I am doing questions on hackerrank, and got to one i couldnt figure out so i had to look at the answer, but that has not helped much as some of the code looks unfamiliar to me, and I have not done a lot of work with 2d arrays.
What I am mostly wondering about is the line arr[i] = new int[k], so does this line create a 2d array? Or is arr[i] like a pointer to the new array that is created, and that is why arr is a pointer to a pointer?
int n, q;
cin >> n >> q;
int **arr = newint*[n];
for ( int i = 0, k ; i < n ; ++ i )
{
cin >> k;
arr[i] = newint[k];
for ( int j = 0 ; j < k ; ++ j )
{
cin >> arr[i][j];
}
}
for ( int i = 0, a, b ; i < q ; ++ i )
{
cin >> a >> b;
cout << arr[a][b] << endl;
}
return 0;
}
A "2D" array can be thought of as an array of arrays.

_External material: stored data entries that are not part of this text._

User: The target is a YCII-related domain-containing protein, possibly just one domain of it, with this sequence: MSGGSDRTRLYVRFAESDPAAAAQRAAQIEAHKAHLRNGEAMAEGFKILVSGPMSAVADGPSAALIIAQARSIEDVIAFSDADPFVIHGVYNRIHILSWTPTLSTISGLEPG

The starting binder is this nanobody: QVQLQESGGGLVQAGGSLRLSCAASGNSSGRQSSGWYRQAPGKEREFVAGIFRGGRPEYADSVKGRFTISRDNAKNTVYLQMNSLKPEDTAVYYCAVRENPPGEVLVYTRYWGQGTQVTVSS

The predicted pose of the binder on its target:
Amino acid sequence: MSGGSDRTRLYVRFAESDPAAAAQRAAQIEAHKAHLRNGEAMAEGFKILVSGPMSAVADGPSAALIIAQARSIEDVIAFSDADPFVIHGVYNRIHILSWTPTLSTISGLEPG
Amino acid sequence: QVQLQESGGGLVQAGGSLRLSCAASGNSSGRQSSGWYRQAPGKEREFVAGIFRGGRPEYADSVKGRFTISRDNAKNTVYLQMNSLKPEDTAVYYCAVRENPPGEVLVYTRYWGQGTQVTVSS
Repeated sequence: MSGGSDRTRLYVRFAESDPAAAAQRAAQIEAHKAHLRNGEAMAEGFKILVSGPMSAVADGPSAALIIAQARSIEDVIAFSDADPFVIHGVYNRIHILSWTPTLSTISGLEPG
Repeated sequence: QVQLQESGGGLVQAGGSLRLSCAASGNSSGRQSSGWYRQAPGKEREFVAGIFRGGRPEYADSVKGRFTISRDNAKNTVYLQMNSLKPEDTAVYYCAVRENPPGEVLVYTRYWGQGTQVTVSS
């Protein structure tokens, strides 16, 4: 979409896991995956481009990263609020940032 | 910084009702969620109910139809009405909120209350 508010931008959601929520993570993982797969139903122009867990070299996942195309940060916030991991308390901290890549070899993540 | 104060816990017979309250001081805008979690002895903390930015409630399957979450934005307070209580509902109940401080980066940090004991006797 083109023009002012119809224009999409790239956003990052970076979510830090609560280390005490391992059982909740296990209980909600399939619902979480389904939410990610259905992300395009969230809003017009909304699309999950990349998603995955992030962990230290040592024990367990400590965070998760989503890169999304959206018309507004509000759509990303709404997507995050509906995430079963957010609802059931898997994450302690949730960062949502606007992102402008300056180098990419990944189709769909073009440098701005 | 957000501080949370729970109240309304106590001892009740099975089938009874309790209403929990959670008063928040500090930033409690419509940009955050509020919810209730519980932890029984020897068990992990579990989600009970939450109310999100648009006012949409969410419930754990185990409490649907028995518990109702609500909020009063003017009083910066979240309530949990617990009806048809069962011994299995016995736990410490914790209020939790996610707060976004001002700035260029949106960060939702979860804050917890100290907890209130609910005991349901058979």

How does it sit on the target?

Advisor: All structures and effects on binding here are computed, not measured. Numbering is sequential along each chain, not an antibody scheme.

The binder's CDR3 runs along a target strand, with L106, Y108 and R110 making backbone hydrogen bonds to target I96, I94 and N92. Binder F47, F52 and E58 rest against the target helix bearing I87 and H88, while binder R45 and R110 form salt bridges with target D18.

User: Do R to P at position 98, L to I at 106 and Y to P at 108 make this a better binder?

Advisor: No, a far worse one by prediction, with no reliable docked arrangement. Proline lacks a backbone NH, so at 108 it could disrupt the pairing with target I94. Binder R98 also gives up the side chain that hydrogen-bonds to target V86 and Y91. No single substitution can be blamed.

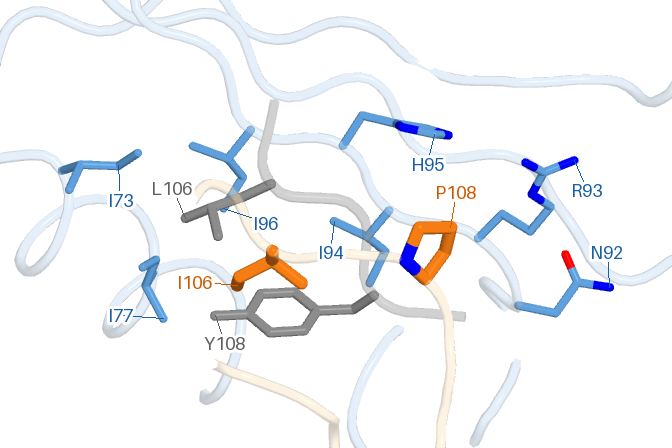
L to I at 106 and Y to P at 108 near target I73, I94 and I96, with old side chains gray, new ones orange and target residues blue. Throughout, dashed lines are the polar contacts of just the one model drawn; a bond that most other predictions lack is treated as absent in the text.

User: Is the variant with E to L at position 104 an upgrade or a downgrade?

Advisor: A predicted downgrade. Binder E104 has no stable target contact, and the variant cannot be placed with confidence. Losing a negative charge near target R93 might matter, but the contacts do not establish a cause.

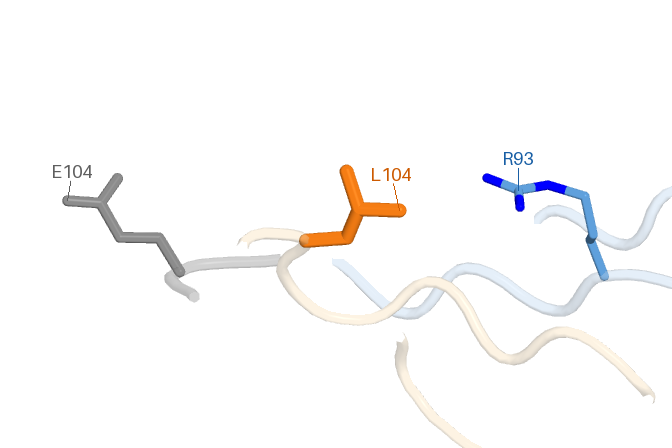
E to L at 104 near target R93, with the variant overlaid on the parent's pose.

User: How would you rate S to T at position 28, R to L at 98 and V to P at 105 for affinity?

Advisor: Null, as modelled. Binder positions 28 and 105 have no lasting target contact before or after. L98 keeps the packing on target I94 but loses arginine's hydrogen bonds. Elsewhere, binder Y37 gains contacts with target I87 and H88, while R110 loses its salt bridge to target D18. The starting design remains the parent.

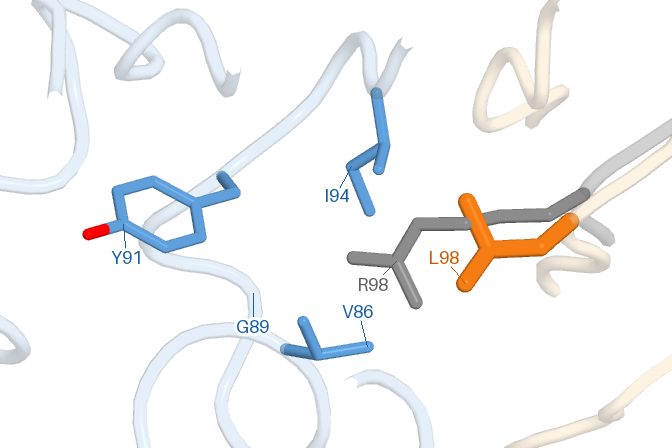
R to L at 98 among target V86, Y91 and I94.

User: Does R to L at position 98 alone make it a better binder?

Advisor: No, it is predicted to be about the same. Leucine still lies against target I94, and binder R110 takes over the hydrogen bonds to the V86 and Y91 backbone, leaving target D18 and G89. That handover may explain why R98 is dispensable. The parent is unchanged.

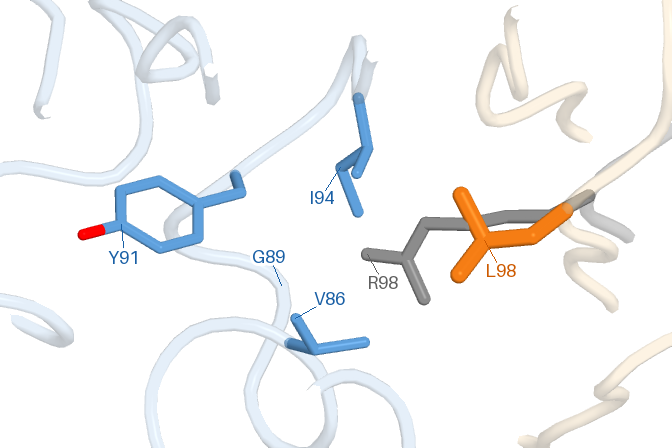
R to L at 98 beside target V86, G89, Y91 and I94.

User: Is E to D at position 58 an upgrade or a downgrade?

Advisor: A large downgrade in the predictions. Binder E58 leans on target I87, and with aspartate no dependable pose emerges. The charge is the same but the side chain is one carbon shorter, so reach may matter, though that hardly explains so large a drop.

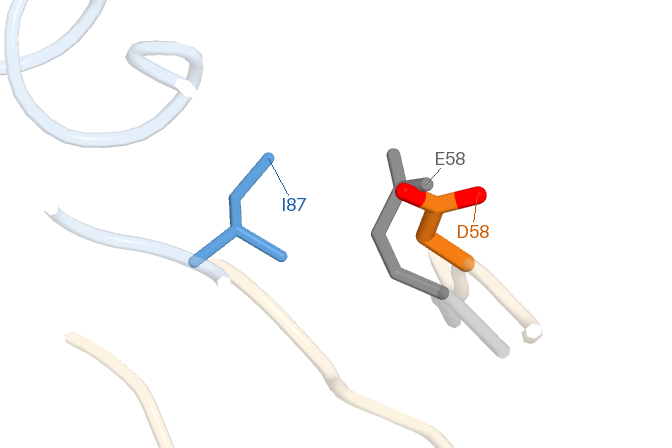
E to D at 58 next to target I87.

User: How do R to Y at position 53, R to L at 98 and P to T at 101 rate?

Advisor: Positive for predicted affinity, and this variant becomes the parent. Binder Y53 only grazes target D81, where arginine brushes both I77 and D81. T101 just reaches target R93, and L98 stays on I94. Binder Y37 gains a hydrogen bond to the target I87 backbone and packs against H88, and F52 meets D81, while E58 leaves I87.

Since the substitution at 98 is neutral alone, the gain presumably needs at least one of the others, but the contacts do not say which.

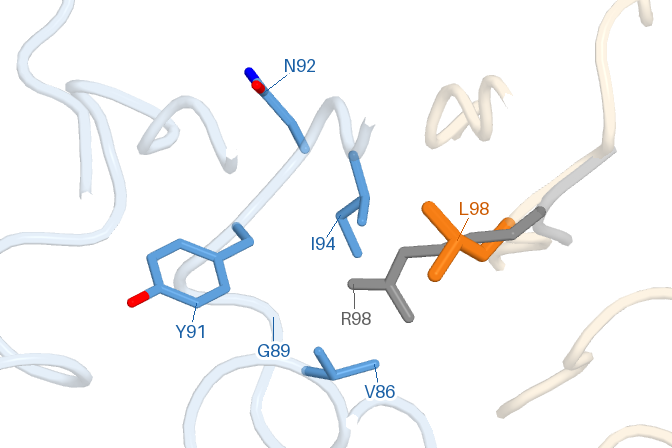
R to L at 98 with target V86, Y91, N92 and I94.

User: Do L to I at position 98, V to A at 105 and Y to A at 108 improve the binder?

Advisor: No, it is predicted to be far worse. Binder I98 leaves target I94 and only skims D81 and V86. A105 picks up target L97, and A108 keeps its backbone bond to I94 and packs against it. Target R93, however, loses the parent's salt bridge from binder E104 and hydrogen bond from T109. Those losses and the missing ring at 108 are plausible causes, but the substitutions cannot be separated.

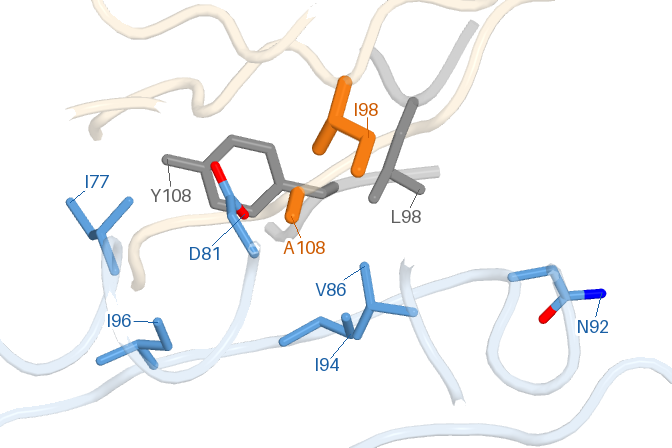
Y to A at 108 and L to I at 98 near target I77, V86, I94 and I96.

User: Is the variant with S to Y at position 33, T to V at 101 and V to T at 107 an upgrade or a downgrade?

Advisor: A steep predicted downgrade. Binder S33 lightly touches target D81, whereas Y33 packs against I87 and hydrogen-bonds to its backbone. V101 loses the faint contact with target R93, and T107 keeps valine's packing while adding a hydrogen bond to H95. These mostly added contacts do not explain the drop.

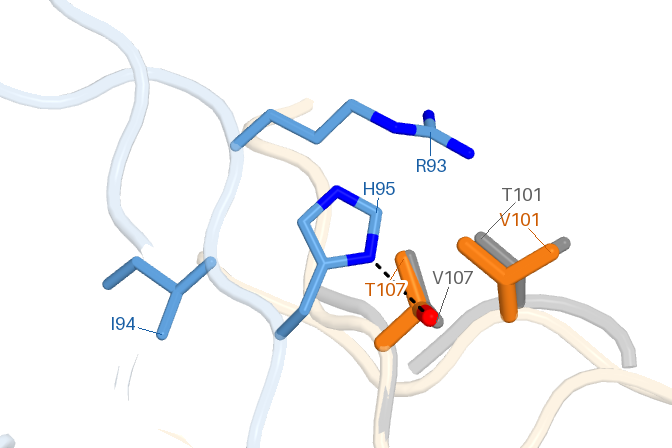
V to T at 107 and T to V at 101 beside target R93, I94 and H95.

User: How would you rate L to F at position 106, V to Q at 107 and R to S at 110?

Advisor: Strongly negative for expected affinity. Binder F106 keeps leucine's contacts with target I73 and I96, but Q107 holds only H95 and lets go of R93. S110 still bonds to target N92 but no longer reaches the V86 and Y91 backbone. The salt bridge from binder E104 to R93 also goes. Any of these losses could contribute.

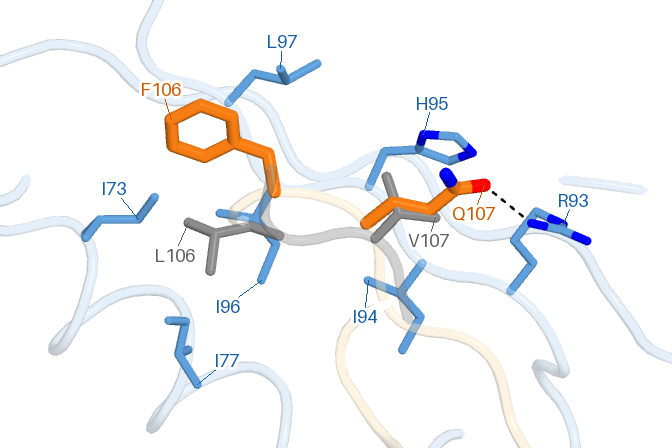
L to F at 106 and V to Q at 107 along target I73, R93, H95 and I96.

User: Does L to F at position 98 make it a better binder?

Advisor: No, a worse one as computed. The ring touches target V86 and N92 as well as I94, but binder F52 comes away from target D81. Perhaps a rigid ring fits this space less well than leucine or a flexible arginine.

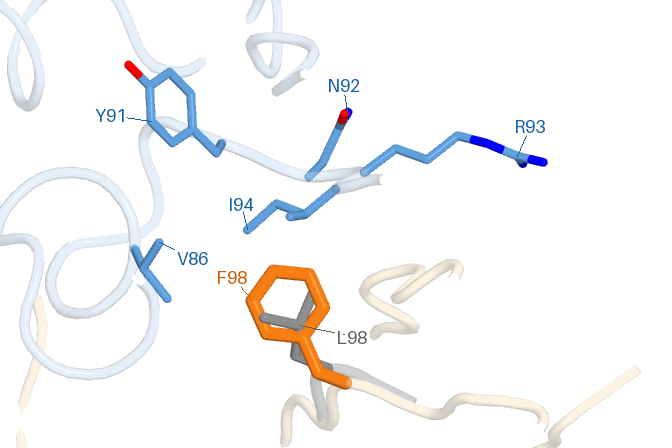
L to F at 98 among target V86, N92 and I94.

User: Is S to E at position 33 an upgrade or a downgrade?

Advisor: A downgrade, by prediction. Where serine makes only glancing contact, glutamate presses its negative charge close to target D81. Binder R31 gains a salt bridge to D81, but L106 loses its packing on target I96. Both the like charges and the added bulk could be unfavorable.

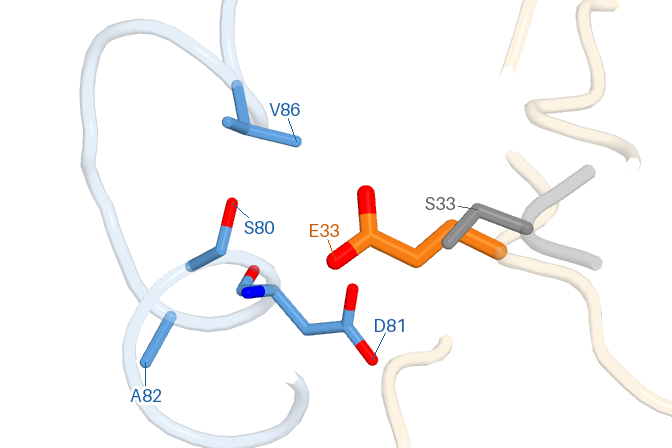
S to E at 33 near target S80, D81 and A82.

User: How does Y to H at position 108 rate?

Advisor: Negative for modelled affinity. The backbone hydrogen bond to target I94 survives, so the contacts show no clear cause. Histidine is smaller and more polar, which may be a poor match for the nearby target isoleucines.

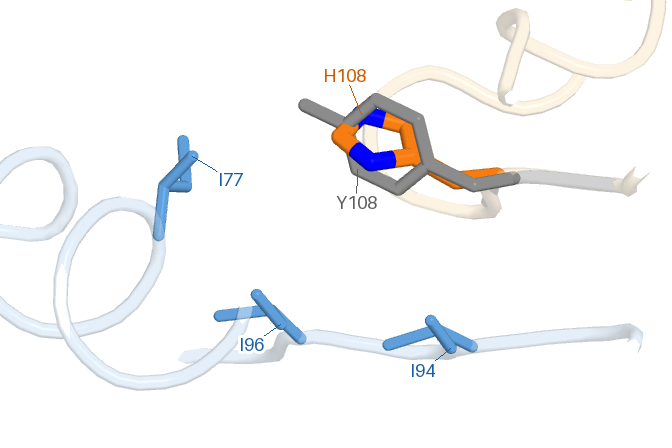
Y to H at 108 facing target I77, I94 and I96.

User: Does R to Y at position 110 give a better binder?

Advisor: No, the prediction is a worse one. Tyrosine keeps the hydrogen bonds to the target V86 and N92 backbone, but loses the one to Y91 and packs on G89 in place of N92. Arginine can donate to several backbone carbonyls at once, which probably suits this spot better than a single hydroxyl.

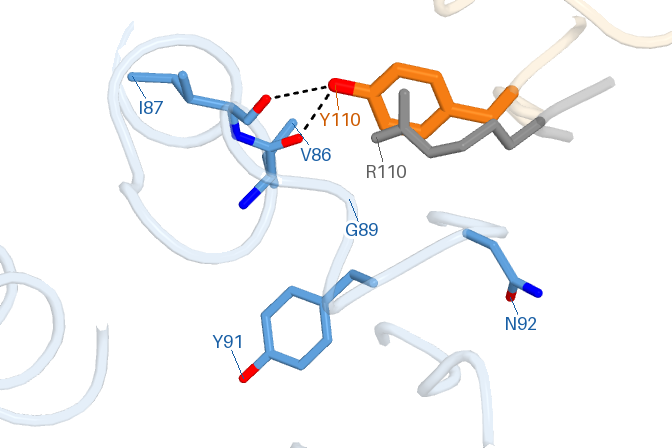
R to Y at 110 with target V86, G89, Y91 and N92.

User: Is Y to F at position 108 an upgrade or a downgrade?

The first layer is a pointer to the outer array, which is an array of pointers (so it's a "pointer to pointers").
The second layer is each pointer within the outer array, where each inner pointer points to an array of ints.
ok, I think i am understanding it a bit more, the drawing out of the arrays defo helped.
Because arr is created as a pointer to an array of pointers, when I do the arr[n] that just refers to the n location in the array of pointers? just like a normal pointer to an array would? And the arr[n][n] just does the same. Using the [] basically just double derefences then?